As Albert Einstein famously quipped, things get spooky at the quantum level. Matter and light behave in mysterious ways at the smallest scales, and these phenomena can be leveraged to power a suite of technologies from medical imaging to energy storage.
For example, quantum dots (QDs) are man-made nanoscale crystals that shuttle electrons and possess one-of-a-kind optical, physical, catalytic and electrical properties. Yet despite their potential, materials science experts say that methods for reliably fabricating QDs aren’t quite up to scratch.
“Synthesising QDs using methods such as laser, plasma and electron bombardment can result in low quantum yields,” said Houjuan Zhu from A*STAR’s Institute of Materials Research and Engineering (IMRE). Besides quality issues, it is also difficult to introduce defects during production—a necessary step for tuning QD properties.
“These methods are also complicated and costly, and crucially, not effective at regulating and engineering the defects in QDs to achieve a specific desired effect, limiting the novel application of QDs in various fields,” she explained.
In partnership with colleagues from the National University of Singapore, Shanxi University, Nanjing University of Posts and Telecommunications and Southwest University, Zhu’s team explored high-performing, scalable processes to synthesise QDs using a material called molybdenum sulfide (MoS2).
They designed a two-stage procedure that first uses a bottom-up approach to create MoS2 QDs through carefully controlled chemical reactions between Mo and S ions.

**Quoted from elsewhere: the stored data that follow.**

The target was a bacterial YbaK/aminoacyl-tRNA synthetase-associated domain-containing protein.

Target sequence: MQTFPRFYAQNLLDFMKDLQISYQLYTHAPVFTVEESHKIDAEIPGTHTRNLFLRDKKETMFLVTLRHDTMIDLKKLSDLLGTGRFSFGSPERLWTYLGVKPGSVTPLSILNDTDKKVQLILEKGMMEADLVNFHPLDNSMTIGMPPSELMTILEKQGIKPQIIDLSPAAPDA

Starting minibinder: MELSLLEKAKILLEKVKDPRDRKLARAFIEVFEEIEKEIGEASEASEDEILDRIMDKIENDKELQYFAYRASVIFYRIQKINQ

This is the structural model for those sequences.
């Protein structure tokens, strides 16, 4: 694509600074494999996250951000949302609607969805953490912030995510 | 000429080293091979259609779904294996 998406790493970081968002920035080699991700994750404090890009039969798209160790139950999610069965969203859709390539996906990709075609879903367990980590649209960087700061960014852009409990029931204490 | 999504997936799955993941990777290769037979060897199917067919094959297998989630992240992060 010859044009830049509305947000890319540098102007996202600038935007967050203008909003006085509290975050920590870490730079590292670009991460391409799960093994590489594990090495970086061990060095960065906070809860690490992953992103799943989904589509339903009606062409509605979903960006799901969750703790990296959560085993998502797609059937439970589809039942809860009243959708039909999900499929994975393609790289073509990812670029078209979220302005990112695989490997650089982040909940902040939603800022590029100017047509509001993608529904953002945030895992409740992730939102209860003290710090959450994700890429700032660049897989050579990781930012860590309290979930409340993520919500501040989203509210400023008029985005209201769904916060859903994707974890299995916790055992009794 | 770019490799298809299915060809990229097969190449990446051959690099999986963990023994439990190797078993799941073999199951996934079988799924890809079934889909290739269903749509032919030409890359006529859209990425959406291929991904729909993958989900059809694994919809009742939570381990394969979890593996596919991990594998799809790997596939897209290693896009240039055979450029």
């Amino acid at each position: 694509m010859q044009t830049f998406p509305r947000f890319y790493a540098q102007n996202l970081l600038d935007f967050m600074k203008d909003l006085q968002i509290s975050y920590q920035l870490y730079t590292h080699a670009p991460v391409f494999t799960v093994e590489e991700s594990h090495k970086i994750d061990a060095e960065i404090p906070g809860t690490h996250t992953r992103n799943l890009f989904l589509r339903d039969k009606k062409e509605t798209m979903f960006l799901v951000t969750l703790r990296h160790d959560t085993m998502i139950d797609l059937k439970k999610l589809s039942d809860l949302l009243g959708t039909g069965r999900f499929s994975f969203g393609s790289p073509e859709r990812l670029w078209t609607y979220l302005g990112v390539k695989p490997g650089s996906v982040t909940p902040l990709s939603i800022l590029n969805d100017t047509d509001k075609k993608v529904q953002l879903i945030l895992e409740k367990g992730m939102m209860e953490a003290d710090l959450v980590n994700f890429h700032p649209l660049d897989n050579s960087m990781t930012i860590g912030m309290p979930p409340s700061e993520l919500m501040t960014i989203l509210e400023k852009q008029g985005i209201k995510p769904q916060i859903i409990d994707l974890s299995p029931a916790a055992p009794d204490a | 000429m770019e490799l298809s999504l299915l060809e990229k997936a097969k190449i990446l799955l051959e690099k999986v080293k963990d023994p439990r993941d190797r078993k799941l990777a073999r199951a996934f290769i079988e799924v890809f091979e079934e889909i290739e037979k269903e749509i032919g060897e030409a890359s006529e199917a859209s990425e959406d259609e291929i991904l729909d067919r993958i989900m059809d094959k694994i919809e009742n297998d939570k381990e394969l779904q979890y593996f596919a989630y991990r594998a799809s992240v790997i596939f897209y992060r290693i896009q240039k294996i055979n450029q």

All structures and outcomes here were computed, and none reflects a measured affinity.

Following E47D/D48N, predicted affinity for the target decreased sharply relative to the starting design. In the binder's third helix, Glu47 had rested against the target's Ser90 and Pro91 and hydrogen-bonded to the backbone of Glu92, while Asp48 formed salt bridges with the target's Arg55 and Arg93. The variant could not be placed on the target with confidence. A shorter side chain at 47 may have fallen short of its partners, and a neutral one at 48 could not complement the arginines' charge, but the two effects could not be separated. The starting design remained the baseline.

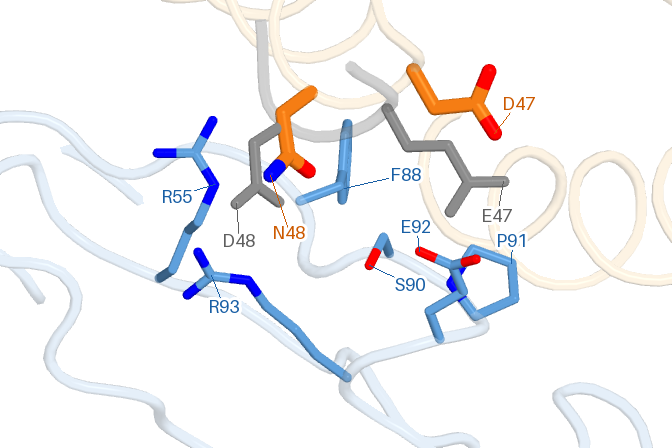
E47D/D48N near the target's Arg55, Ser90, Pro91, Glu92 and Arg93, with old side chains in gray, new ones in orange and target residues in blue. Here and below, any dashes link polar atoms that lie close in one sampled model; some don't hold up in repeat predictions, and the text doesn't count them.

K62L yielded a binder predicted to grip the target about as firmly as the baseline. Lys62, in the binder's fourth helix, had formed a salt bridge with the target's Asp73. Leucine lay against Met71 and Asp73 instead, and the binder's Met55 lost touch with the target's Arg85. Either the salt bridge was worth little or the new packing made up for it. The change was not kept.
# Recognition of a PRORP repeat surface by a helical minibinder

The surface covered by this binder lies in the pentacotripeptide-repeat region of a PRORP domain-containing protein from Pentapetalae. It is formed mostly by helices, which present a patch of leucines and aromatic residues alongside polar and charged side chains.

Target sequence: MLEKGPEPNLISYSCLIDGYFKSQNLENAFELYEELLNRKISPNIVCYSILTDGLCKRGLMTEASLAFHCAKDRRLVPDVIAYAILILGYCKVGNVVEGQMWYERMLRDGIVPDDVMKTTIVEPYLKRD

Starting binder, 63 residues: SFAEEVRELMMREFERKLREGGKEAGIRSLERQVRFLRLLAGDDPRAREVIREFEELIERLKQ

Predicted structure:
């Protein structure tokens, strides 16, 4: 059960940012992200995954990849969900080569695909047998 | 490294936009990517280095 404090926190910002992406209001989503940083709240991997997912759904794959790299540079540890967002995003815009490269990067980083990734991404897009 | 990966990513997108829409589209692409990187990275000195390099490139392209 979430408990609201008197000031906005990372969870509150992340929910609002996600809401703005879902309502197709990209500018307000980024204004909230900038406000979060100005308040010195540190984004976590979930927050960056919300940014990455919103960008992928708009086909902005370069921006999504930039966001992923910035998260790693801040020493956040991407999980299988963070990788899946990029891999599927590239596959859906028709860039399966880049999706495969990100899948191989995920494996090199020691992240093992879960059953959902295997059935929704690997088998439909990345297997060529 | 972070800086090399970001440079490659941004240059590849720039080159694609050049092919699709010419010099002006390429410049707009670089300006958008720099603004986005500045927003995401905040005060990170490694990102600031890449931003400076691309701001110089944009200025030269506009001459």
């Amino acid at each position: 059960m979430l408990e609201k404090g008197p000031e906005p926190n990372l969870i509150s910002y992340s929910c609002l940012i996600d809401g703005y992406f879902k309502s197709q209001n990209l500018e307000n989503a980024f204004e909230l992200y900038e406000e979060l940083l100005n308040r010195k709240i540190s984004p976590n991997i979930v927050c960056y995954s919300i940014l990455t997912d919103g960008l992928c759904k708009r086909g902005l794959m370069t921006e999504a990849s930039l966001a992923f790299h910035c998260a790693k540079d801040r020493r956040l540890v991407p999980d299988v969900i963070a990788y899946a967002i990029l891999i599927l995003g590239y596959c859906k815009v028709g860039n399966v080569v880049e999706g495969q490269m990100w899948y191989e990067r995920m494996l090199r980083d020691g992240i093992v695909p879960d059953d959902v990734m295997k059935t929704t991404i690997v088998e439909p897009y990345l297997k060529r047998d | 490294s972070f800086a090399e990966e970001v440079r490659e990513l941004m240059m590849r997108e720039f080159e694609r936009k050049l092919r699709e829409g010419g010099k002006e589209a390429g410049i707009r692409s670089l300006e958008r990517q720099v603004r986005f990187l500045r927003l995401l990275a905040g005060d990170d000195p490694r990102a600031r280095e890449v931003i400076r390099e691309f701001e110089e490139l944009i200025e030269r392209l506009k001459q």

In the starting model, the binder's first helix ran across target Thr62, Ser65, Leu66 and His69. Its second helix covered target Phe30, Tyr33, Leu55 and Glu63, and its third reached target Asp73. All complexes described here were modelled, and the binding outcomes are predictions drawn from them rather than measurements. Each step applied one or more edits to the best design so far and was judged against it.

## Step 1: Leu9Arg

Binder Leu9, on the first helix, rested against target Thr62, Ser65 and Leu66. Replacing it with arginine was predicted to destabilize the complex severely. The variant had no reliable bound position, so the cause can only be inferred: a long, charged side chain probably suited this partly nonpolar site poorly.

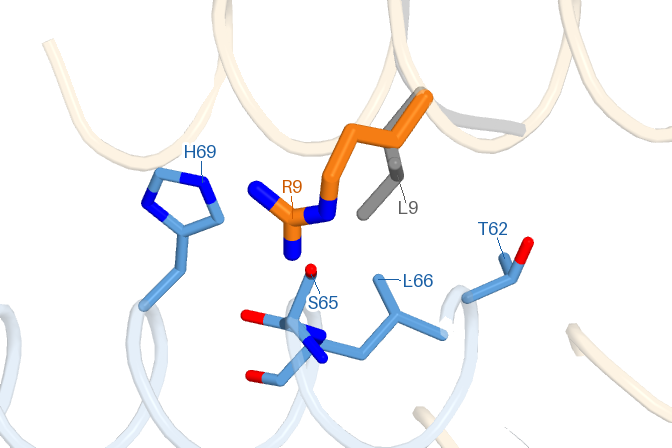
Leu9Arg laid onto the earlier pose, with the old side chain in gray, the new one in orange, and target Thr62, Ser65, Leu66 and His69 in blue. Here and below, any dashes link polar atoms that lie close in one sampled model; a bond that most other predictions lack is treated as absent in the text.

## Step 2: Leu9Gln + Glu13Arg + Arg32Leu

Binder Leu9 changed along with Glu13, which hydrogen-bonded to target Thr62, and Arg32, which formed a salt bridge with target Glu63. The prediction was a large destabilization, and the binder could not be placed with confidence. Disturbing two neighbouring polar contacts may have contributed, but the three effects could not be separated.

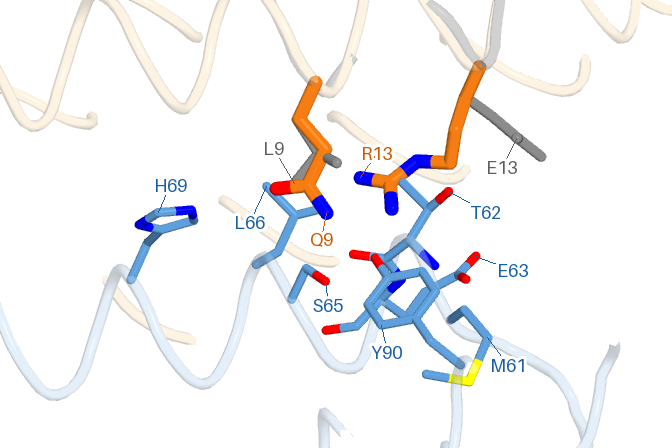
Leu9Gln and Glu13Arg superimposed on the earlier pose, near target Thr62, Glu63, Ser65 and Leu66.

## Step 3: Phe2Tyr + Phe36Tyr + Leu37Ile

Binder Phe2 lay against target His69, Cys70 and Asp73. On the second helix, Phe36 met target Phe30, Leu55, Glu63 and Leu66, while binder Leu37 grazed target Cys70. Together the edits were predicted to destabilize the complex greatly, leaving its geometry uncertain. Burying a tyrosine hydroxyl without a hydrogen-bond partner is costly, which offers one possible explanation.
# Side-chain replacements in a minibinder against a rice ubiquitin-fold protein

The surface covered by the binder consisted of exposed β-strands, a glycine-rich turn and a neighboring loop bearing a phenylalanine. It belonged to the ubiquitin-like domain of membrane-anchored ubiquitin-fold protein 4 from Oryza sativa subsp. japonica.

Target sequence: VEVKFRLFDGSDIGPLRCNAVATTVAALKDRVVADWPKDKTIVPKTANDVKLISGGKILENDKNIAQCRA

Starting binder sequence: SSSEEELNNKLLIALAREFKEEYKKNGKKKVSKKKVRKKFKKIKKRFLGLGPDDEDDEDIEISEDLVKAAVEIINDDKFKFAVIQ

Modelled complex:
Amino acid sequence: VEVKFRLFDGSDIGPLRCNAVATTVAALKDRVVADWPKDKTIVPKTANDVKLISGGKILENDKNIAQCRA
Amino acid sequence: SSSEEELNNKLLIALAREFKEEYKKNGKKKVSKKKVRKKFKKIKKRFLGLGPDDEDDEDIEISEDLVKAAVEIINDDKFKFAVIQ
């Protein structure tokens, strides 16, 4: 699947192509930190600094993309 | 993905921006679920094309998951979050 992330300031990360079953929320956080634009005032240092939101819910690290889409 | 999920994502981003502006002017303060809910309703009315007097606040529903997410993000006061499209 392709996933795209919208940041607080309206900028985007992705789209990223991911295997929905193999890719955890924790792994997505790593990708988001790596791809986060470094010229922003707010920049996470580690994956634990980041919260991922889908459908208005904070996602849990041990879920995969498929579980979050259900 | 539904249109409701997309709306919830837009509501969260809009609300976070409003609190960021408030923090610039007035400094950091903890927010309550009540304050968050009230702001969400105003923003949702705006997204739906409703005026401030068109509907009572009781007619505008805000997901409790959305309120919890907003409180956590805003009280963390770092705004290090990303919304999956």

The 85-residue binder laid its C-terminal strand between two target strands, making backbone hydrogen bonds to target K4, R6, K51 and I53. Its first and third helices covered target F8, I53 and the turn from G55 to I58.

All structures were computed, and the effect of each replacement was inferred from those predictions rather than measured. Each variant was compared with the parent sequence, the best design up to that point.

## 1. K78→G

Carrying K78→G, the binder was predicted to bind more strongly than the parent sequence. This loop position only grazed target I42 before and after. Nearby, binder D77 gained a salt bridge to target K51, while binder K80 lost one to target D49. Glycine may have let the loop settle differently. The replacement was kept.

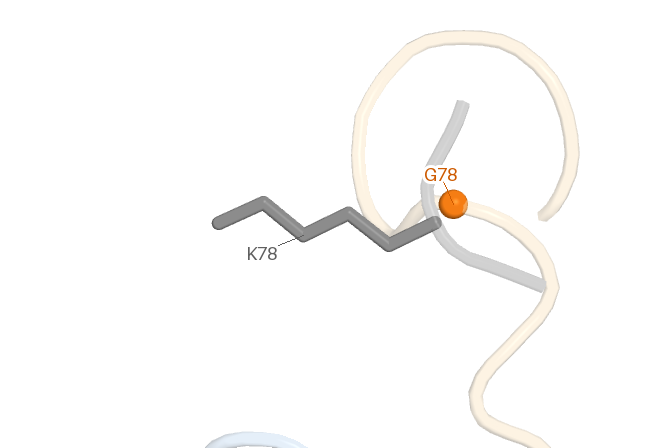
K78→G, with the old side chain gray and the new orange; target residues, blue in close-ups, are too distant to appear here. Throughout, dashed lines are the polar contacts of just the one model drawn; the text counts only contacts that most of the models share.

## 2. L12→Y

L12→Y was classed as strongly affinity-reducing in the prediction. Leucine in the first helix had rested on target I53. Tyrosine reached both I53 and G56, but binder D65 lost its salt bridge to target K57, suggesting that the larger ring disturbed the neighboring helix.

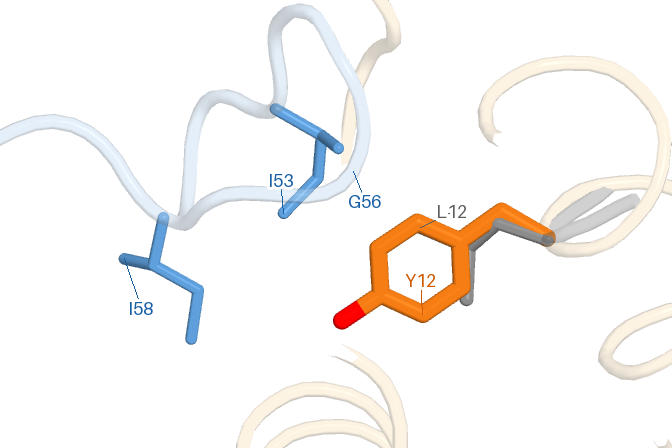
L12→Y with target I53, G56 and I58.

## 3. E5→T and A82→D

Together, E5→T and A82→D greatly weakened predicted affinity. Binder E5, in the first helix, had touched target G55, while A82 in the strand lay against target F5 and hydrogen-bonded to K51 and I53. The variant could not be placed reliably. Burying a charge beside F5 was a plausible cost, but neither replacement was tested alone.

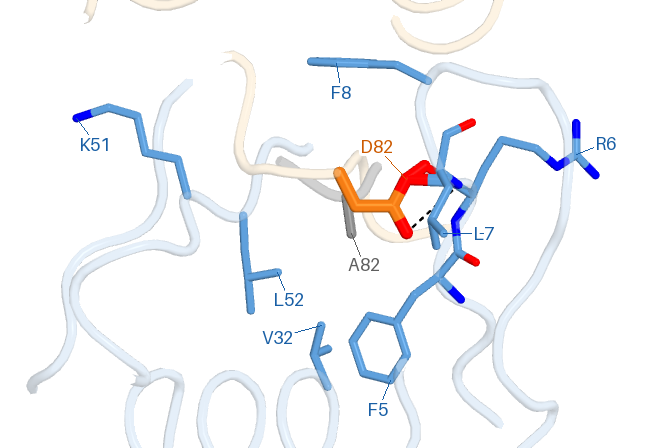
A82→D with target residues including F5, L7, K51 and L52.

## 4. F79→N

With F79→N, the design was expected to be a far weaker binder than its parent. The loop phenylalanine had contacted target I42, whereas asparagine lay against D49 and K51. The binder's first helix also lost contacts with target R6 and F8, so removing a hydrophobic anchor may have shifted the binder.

Next up, an alkaline etching step, which generates a high number of S vacancy defects, resulting in QDs that emit a bright blue glow called photoluminescence.
“This makes them highly valuable for medical applications such as bioimaging,” said Zhu. “The increase in defect density also enhances their photocatalytic capabilities, enabling them to accelerate chemical reactions.”
The researchers hypothesised that the alkaline etching process enriches the oxygen content in the MoS2 QDs, which led to a higher electron density of active sites, subsequently creating more defects—and they turned out to be right.
“Through density functional theory calculations and simulations, we were able to prove, for the first time, that the increase in photoluminescence and photo-oxidation in QDs is driven by the controlled formation of defects,” said Zhu.
Catapulting off the study’s success, the team is now exploring novel precision engineering methods for MoS2 QDs. “We believe that this will open the door to new and exciting applications in areas such as biomedicine, catalysis, energy storage and optoelectronics,” Zhu said, adding that the team is also looking into QDs made from other materials to expand their application landscape.
The A*STAR-affiliated researchers contributing to this research are from the Institute of Materials Research and Engineering (IMRE).